→ What you have to do
Give every line of the listing word for word, beginning at the first and including the line with "A model of the" as the last.
************
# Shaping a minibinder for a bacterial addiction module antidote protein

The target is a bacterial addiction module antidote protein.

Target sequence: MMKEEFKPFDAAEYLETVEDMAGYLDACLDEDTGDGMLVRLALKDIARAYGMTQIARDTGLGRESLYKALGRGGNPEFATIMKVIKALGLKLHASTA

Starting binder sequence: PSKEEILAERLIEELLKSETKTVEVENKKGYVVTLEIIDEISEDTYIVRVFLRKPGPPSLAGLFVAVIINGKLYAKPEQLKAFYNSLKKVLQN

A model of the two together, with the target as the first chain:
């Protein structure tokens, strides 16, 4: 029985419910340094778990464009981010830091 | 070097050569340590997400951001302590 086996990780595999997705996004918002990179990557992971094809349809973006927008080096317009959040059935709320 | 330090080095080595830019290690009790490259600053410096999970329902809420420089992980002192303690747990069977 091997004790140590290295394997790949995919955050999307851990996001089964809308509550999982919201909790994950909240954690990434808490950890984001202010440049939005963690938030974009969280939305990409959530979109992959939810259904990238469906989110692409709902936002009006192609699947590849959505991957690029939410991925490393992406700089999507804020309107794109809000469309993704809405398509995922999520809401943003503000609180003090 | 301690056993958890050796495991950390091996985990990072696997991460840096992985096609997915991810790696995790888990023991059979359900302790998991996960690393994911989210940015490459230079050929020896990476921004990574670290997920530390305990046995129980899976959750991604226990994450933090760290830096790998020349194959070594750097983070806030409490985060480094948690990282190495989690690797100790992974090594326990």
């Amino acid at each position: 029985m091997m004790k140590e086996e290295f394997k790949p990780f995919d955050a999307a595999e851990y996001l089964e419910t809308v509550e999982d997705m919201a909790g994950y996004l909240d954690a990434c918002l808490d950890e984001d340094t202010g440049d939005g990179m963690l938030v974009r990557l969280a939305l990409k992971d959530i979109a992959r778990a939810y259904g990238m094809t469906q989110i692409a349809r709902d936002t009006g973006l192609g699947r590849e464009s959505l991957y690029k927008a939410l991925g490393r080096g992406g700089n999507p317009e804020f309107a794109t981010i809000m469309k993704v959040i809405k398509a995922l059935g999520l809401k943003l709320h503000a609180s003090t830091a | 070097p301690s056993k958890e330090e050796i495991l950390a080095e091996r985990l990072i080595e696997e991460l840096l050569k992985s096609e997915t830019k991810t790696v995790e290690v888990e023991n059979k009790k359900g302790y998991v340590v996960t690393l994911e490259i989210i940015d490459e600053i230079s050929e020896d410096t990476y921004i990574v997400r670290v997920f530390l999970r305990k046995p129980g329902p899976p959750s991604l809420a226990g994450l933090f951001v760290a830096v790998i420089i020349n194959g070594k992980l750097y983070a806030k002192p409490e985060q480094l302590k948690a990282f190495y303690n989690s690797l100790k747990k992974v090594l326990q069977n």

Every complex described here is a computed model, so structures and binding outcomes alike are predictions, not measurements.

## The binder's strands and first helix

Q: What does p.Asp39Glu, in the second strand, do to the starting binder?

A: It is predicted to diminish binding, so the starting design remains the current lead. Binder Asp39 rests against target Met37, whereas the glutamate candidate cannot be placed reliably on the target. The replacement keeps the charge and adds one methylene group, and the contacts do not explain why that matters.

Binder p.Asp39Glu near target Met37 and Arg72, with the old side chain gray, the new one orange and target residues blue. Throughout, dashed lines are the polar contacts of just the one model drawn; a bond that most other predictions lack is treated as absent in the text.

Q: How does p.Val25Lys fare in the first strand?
************
→ Response area
# Shaping a minibinder for a bacterial addiction module antidote protein

The target is a bacterial addiction module antidote protein.

Target sequence: MMKEEFKPFDAAEYLETVEDMAGYLDACLDEDTGDGMLVRLALKDIARAYGMTQIARDTGLGRESLYKALGRGGNPEFATIMKVIKALGLKLHASTA

Starting binder sequence: PSKEEILAERLIEELLKSETKTVEVENKKGYVVTLEIIDEISEDTYIVRVFLRKPGPPSLAGLFVAVIINGKLYAKPEQLKAFYNSLKKVLQN

A model of the two together, with the target as the first chain:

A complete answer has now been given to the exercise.